Item 4. Purpose of Transaction.
The Reporting Persons have acquired their Shares of the Issuer for investment. The Reporting Persons evaluate their investment in the Shares on a continual basis. Except as set forth below, the Reporting Persons have no plans or proposals as of the date of this filing which, relate to, or would result in, any of the actions enumerated in Item 4 of the instructions to Schedule 13D.
Subject to the Standstill Agreement described in Item 6 of the 13D filed by the Reporting Persons on October 14, 2010 (the "Standstill Agreement"), the Reporting Persons reserve the right to be in contact with members of the Issuer's management, the members of the Issuer's Board of Directors (the "Board"), other significant shareholders and others regarding alternatives that the Issuer could employ to increase shareholder value.
Bruce R. Berkowitz and Charles M. Fernandez, Managing Member and President, respectively, of Fairholme Capital Management, L.L.C., have accepted an invitation from the Issuer to join the Issuer's Board effective as of January 1, 2011. As reported by the Issuer, the size of the Issuer's Board will be increased to nine members.
Subject to the Standstill Agreement, the Reporting Persons reserve the right to effect transactions that would change the number of shares they may be deemed to beneficially own.
Subject to the Standstill Agreement, the Reporting Persons further reserve the right to pursue a strategic alliance with any other shareholders of the Issuer, or other persons, for a common purpose should it determine to do so, and/or to recommend courses of action to the Issuer's management, the Issuer's Board of Directors, the Issuer's shareholders and others.

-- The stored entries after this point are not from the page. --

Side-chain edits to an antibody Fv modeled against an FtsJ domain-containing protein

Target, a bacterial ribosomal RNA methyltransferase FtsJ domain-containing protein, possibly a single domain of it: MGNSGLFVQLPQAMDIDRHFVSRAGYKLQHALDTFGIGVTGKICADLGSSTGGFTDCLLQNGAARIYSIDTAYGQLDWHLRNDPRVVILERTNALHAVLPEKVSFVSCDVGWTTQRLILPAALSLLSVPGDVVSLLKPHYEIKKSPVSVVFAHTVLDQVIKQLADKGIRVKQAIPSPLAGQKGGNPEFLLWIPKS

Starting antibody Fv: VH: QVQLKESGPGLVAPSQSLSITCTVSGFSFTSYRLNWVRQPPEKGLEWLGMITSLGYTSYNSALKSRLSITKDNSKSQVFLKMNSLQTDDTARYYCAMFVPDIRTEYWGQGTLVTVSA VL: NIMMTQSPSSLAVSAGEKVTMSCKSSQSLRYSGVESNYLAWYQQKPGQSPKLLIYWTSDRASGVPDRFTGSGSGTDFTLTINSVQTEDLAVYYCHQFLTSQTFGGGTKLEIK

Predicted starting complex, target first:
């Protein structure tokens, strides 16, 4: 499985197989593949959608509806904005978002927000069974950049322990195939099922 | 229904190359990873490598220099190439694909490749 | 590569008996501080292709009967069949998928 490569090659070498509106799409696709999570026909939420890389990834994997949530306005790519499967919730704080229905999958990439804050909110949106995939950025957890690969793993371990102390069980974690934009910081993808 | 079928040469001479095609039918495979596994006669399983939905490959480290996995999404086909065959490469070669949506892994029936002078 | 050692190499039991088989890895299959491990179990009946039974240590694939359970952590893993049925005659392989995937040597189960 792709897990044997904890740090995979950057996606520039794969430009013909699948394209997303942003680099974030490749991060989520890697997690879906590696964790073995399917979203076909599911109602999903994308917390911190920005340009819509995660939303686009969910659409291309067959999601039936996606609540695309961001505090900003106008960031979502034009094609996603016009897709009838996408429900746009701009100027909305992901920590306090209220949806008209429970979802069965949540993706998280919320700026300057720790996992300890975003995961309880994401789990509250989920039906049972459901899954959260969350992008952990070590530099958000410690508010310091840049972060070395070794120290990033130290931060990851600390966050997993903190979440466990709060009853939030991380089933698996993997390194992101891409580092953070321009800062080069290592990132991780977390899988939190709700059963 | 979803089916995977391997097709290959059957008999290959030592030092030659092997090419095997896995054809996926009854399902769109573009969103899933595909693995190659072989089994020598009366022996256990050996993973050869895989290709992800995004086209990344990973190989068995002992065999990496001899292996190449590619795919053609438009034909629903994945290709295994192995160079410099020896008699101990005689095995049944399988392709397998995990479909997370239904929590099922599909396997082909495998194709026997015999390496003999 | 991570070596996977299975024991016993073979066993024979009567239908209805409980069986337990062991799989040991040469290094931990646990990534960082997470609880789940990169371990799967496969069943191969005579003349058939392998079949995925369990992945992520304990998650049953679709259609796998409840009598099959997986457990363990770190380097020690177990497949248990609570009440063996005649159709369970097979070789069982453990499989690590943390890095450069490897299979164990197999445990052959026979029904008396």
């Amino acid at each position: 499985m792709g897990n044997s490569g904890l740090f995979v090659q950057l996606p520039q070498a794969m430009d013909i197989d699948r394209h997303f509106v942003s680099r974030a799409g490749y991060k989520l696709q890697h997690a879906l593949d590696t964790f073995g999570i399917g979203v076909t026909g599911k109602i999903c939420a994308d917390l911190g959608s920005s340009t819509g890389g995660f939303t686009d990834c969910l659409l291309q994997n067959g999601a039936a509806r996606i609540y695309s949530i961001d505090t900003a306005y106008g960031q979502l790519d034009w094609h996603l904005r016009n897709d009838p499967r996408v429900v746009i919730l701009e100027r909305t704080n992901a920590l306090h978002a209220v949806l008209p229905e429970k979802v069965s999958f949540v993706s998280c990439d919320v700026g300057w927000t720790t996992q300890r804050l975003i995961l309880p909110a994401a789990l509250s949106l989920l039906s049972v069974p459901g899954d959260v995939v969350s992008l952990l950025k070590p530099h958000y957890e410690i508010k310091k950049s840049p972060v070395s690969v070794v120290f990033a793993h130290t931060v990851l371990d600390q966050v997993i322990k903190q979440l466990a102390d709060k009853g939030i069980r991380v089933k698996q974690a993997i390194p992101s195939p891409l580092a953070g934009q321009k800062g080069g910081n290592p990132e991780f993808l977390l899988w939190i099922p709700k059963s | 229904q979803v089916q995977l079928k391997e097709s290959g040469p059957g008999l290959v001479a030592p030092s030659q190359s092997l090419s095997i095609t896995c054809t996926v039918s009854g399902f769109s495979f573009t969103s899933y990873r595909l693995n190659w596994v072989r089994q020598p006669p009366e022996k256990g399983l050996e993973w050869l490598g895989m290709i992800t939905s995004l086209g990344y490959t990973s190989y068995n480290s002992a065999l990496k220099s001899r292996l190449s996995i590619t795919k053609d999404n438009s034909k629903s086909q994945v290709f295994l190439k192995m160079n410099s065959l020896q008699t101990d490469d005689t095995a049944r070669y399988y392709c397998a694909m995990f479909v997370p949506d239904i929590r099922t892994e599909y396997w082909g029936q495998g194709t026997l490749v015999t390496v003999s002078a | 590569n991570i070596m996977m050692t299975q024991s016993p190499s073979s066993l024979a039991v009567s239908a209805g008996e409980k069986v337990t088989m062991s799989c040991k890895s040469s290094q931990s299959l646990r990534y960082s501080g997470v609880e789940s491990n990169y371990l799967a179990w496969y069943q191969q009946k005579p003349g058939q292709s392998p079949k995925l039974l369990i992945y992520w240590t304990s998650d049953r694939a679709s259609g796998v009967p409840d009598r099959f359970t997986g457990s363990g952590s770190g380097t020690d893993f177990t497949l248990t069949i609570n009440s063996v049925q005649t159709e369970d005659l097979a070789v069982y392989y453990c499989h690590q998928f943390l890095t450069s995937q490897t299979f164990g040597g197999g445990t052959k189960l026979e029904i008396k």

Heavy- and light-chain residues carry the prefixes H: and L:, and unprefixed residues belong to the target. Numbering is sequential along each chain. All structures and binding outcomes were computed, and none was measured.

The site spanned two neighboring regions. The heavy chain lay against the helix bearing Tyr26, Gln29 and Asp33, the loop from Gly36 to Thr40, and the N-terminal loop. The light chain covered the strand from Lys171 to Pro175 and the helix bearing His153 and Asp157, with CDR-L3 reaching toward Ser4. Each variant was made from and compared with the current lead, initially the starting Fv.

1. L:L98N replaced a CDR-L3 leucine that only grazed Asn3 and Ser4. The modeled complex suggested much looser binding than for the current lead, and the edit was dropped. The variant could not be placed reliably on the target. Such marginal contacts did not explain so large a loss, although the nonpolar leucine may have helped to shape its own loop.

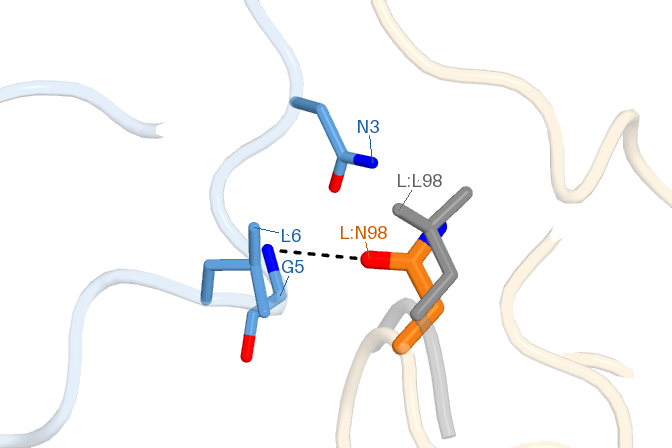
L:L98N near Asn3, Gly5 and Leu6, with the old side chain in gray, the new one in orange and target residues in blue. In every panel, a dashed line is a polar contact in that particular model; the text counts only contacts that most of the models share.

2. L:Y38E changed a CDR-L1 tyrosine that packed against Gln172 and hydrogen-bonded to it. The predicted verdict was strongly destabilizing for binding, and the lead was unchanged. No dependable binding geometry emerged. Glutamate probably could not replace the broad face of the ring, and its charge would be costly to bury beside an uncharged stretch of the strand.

In addition, the Reporting Persons may enter into one or more cash-settled derivative transactions with one or more counterparties that would involve payments by or to the Reporting Persons based on changes in the market price of specified amounts of the common stock of the Issuer. These transactions, which would be effected in a manner consistent with the Standstill Agreement, would provide the Reporting Persons with economic exposure to increases and decreases in the market price of the common stock of the Issuer that may be similar to the economic exposure of an owner of such common stock, but would not provide the Reporting Persons with the ability to vote or dispose of, or direct the voting or disposition of, any common stock.